7. German and English. 

8. Note that when the periosteum is left intact, ribs routinely regenerate; Adam did not have to walk around with a defective ribcage. See the booklet Adam’s Rib: Creation and the Human Body on creation.com/store.

9. That does not mean that God is not involved when things occur “naturally,” but it does not involve the extraordinary operation of God as in miracles like raising the dead, and creation itself.

10. The rare and tragic cases of truly “feral” children, those only ever having interaction with wild animals rather than humans, show the need for human contact to develop language. If left for too many years before being reclaimed by society, they may never learn to speak. 

11. Some have speculated that the original language was Hebrew, but we can’t know for certain what it was or whether it even survived the Babel event. Even if it did, languages can become extinct. 

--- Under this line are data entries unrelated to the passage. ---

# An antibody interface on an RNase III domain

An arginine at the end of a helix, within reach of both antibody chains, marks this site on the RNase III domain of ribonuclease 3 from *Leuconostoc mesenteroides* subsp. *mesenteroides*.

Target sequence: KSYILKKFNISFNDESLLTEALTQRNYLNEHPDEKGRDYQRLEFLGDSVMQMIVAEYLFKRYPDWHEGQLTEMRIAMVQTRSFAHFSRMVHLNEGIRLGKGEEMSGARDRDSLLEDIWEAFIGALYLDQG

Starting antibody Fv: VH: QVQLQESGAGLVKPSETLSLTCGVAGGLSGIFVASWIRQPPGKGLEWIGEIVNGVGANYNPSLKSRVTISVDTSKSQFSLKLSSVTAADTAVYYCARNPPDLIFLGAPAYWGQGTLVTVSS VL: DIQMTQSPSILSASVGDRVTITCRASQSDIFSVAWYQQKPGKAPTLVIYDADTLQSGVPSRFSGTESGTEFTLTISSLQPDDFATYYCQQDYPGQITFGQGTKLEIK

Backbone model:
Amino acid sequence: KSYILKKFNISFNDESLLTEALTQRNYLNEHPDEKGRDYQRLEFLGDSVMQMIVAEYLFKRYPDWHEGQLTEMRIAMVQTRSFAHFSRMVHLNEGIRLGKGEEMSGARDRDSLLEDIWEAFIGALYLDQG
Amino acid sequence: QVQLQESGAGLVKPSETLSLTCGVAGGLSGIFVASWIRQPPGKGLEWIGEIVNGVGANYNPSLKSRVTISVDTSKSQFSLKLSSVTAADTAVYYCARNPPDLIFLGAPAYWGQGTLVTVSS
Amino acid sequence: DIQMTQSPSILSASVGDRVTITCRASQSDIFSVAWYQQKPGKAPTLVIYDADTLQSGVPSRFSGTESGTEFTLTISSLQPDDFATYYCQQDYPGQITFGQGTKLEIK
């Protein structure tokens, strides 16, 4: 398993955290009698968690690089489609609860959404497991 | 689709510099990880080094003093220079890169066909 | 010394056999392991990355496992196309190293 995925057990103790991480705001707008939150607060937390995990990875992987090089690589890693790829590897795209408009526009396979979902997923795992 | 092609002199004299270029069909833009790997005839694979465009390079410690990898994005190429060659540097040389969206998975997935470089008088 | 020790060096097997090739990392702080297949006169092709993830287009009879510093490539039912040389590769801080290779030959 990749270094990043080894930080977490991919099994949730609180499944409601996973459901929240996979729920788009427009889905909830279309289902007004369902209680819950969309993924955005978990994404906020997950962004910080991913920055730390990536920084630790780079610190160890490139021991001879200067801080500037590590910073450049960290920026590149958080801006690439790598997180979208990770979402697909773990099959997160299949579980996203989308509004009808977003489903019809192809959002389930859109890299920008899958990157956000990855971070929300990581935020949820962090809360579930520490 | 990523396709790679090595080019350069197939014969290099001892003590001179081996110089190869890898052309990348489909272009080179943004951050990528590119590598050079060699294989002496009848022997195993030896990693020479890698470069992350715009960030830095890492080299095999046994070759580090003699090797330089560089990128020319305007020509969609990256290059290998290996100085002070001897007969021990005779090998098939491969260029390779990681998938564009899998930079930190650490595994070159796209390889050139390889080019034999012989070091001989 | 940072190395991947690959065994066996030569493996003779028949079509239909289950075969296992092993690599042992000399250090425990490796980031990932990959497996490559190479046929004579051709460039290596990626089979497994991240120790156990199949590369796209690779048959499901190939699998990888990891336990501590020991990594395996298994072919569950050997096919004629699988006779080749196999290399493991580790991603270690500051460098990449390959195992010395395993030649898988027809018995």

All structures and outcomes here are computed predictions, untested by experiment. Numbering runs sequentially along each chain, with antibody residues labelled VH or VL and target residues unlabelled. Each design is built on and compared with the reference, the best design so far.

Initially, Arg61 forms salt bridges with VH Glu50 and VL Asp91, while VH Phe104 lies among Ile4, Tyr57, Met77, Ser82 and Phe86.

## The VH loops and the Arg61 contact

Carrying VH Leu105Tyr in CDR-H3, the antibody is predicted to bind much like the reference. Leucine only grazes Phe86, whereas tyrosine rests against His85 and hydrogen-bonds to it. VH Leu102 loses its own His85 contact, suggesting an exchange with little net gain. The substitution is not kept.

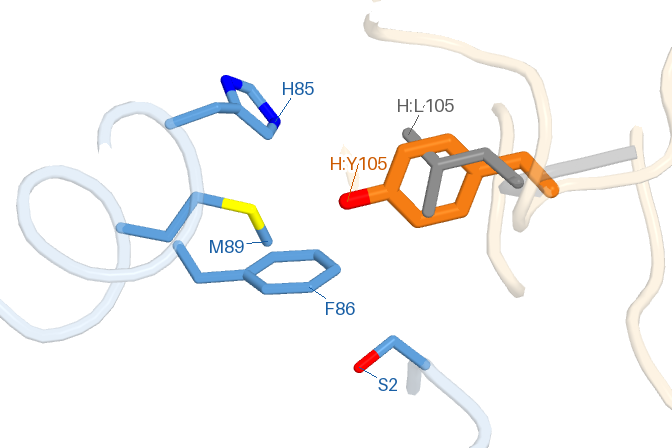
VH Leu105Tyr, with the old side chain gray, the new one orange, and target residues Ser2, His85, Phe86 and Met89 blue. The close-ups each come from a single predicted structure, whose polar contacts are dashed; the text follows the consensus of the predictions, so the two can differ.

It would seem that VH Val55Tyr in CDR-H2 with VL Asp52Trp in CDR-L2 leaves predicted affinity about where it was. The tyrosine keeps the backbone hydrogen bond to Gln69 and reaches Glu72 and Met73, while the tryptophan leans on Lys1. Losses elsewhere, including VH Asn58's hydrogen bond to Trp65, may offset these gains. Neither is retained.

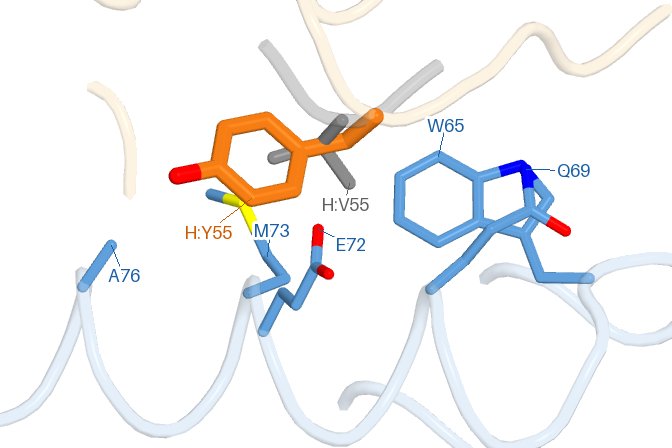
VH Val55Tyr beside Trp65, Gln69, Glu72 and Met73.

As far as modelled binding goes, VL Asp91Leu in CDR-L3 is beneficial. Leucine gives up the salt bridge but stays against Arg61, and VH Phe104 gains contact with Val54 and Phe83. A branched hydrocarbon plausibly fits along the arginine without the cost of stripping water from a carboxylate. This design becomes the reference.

12. This provides an obvious answer to the Bible critic’s claim that Adam could not have known what death was when God warned him of it. It is also relevant to any discussion of Adam naming some (not all) of the kinds (not species) of creatures as God brought them to him.  

13. Globalization and television operate to oppose this by moving languages closer together again but in a different way—e.g., since WW2, hundreds of English words have found their way into the German language.

14. See creation.com/bird-brain-matches-chimps.

Dr. Carl Wieland is the Managing Director of Creation Ministries International (CMI) in Brisbane, Australia. Originally a medical doctor; he has headed the Australian Creation ministry for more than twenty years. A well-known speaker and writer on Creation issues, he also served as a director of one of the largest Creation organizations in the USA while it was still a part of the same grouping. CMI currently consists of seven international affiliates, including an office in Atlanta. The Creation magazine he founded now reaches subscribers in more than 140 countries.